How to Teach Kids about Food Beyond the Grocery Store

Most kids in American schools think that food just comes from the grocery store. So a new curriculum for first and second graders gives teachers and students an opportunity to talk about the more complex reality. Jones Valley Teaching Farm, an urban farm in Birmingham, Alabama, uses the curriculum on-site and in schools, teaching students about everything from planting seeds to marketing produce. The farm also partners with Southern Foodways Alliance at the University of Mississippi to tell the stories of people working in the food industry across the south.
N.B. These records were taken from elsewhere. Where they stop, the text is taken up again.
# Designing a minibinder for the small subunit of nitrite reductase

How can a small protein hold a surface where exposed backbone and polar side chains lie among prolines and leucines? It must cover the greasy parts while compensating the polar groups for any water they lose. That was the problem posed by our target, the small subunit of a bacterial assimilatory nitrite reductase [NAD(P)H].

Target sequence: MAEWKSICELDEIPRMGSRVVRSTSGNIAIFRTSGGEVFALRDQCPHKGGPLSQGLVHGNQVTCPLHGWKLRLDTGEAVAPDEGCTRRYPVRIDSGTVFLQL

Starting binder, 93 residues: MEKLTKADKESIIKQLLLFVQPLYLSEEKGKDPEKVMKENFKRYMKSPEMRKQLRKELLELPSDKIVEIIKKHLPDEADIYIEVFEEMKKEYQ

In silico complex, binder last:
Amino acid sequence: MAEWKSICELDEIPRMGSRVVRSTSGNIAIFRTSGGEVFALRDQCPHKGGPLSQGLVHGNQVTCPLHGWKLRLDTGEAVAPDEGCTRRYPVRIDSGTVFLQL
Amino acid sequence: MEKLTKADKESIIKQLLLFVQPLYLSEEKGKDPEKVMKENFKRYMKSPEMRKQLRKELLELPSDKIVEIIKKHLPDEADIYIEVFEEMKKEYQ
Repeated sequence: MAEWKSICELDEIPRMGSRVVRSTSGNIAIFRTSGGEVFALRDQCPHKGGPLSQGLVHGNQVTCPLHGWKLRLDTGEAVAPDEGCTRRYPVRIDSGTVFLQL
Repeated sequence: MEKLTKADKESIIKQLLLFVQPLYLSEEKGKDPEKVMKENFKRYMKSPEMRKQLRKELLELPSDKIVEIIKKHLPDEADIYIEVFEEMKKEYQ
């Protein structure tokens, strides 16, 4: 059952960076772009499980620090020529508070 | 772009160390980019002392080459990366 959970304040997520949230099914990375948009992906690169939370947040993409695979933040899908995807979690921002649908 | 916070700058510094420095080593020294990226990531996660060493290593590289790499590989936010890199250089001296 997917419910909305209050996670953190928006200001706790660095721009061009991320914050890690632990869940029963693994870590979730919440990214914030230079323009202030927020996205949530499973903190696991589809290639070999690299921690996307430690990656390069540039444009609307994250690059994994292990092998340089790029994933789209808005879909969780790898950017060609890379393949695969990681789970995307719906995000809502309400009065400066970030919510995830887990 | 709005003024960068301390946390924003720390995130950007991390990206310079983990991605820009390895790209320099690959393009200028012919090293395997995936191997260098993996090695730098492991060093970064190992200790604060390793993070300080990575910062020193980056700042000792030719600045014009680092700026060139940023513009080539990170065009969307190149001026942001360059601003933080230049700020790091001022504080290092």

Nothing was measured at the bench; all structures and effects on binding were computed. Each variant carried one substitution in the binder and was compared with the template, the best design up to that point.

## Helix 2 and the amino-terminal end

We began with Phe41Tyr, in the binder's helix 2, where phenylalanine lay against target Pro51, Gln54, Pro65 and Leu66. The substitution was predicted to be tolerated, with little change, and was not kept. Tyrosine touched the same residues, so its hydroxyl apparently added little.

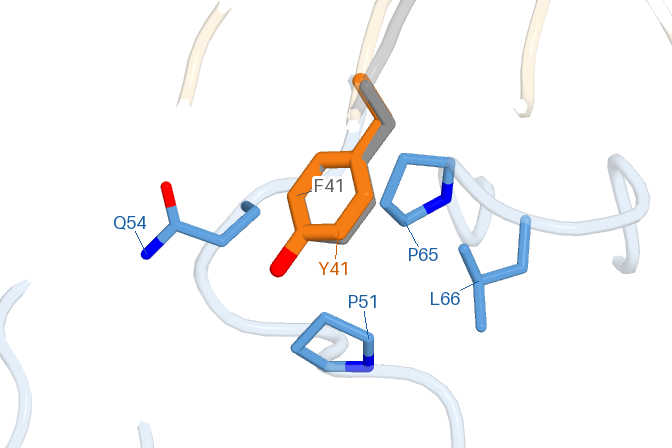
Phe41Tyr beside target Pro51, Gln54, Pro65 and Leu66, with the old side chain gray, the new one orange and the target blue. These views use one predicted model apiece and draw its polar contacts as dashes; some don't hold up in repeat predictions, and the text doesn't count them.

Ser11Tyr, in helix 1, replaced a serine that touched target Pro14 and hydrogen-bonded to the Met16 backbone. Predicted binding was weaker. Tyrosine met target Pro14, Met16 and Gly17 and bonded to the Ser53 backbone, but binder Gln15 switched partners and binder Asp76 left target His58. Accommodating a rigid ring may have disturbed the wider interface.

A version of the kit for older students is now in the works to make the curriculum available to more schools.

Why Minecraft is the Learning Tool of the Future

Minecraft is a game that allows students to complete adventures, build worlds, talk to their friends and learn about digital citizenship. And while schools don’t usually have trouble getting kids interested in video games, they are finding it challenging to teach students about internet ethics and online safety at an early-enough age. But Minecraft is a great tool to teach digital citizenship, and enables students to learn about communication, collaboration and critical thinking. Check out this video to learn about the game and how teachers are using it.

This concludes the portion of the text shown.